With G. as my hostess, I dove into ** lesbian culture full-force. Within weeks, I discovered Curve magazine; MichFest; “Desert Hearts,” gluten intolerance, menstrual sponges, and the labrys — except I kept pronouncing it “lay-bris.”

“I want to buy a lay-bris necklace,” I told her on one of the Saturdays we never got out of bed. “Maybe they’d have one at that feminist bookstore in Santa Barbara. Have you heard of this thing called the lay-bris? It’s a double-sided axe, representing the waxing and waning moon, and also woman’s capacity to create and to destr– why are you laughing?”

“I was a dyke in the 80′s,” she said. “It’s sort of like you just asked, ‘Have you heard of this thing called the ‘fork’? Also, it’s pronounced lab-riss.”

On our labrys shopping trip, I picked out the biggest one I could find — so big, it hung with the axe pointing down instead of up. The bookstore didn’t have chains, so I wore it out of the store on a rainbow lanyard. Every few minutes, a lesbian passerby would catch our glowy, dilated eyes and toss us a smile. That day I learned the “dyke nod” — a quick uplift of chin that means, ” I see you and I know you see me and here we are.”

G. also bought me a dictionary that day — an enormous, unabridged Webster’s from the early 1950s, because I saw it and made a squeaky noise of longing. I looked at its thumb-wedged pages and marveled that all those words together weren’t enough to describe how brilliant she was and how fine, and how I had never loved anybody in the world even half so much.

 

*I made that up. Still, the city of Bakersfield is a sobering lesson in why, if you’re going to get a Chinese-character tattoo, you should first consult the Asian-languages department at the closest university. The difference between an armband that reads “Courage” and one that reads “Reckless Moron” is, all too often, no more than the flick of a nib.

** heh.

You can see it from space, Mitzy

We’re…we’re just so tired. Two high school teachers living together means 28-hour collective workdays; nothing in the pantry but a handful of squashed Hershey’s Kisses from a pep rally; and four lonely cats developing personality disorders.

My partner (henceforth referred to as Butch Concentrate because she’s a 6’3″/240-pound butch in 5’1″/105 pound body) is so popular wherever she goes that all I need to do is drop her name and people bend over backwards. With all the staff/student crossover between our schools, it happens often.

“You know Butch Concentrate?” our school activities admin assistant Mitzy Kradkin exclaimed yesterday when I dropped BC’s name. You have to picture Mitzy Kradkin in your mind now. She’s a classic school activities administrator; been doing it since God was a freshman. She’s inhaled a lot of toxically-mimeographed morning announcements and missed a lot of sunlight.

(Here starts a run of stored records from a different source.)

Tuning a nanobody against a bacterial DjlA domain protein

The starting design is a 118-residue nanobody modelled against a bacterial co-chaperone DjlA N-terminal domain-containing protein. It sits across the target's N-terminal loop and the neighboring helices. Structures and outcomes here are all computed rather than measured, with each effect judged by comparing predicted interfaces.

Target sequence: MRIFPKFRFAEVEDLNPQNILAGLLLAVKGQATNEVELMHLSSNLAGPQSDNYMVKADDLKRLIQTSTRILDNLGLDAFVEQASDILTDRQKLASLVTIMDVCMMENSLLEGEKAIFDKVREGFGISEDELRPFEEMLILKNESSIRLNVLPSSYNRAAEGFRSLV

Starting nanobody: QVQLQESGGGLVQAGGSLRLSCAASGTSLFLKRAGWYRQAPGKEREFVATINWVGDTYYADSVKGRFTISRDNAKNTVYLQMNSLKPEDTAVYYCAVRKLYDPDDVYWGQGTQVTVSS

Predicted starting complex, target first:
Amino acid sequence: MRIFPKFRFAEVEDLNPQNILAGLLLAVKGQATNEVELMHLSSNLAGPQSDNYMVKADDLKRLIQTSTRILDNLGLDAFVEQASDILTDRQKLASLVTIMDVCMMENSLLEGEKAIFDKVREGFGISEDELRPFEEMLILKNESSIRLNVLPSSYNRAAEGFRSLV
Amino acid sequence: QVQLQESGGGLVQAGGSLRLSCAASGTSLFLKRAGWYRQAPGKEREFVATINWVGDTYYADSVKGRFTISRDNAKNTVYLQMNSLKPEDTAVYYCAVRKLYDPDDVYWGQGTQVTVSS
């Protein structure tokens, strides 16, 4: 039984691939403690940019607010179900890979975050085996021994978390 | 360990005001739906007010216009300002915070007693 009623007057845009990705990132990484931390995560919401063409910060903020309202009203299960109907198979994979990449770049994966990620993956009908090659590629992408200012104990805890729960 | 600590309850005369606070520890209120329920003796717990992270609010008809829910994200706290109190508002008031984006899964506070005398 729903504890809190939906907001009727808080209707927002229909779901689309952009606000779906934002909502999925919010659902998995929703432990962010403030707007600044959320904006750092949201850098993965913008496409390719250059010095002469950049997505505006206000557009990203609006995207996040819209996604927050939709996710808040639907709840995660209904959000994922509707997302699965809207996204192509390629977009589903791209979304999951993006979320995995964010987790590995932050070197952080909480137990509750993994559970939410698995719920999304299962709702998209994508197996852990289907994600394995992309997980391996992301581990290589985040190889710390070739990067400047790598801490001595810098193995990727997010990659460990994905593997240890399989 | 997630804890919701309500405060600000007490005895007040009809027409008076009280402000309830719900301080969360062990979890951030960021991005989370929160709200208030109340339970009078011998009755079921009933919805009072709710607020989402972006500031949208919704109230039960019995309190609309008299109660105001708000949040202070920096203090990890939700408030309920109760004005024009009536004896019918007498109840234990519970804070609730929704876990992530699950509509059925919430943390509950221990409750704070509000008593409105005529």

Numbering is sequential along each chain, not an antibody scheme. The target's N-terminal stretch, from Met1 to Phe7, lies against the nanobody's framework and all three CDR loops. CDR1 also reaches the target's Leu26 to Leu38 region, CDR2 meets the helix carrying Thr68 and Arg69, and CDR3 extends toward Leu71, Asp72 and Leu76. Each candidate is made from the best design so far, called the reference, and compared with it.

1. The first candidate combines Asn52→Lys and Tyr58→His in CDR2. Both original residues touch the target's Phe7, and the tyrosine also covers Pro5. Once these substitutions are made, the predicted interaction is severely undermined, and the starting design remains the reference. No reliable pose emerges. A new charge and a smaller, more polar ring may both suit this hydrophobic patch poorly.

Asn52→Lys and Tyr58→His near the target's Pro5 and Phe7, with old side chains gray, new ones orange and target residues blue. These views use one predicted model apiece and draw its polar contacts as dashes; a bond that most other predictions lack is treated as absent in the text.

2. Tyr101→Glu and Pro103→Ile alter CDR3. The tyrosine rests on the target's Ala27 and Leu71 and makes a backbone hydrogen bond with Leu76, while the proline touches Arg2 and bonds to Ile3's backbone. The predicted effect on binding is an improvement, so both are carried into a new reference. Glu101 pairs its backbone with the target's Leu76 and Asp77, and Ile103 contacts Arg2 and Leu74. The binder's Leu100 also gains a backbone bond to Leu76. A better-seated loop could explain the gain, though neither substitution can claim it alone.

“Well, I’m not sure how well anyone can really know her,” I said. “She’s my partner, and she was there when I woke up this morning, but she’s a complicated character, so…”

“Her partner?” Mitzy said. “Well. You’ve just told me something I didn’t know about her!”

“You can see it from space, Mitzy,” I said.

Mitzy rallied with a the classic straight/gay translation of I don’t see skin color. “I never notice that stuff!” she said, fluttering her hands vaguely at my short haircut and Birkenstocks to indicate that stuff. “How is she? Oh, I miss working with her!”

A few minutes went by, during which I registered our GSA club with the Student Council and managed to fuck up two different copiers. I confused them with Byzantinely complex staple requests and they shorted out like dykes whose “issues” have been “triggered.”

Mitzy came up to me, but not to help. “Please do give Butch Concentrate a big hug and a kiss! For me!” she said.

What else? I wanted to ask. Because I could totally dry-hump her at the kitchen sink for you.

Later that night, I gave B.C. a long kiss, pulled away, and breathed, “That was…from…Mitzy Kradkin.”

It’s our new thing now. It never gets old! The euphonics of “Mitzy Kradkin”  + the visual + total exhaustion = bone-shaking hilarity at any time of day or night. I snuggle up behind BC and deliver earlobe nibbles straight from the longing mouth of Mitzy Kradkin. “Baby,” I’ll say, mid-nibble. “I’m going to stick my little finger sensually up your ass now. It’s from Mitzy Kradkin. MMMmmMMm.”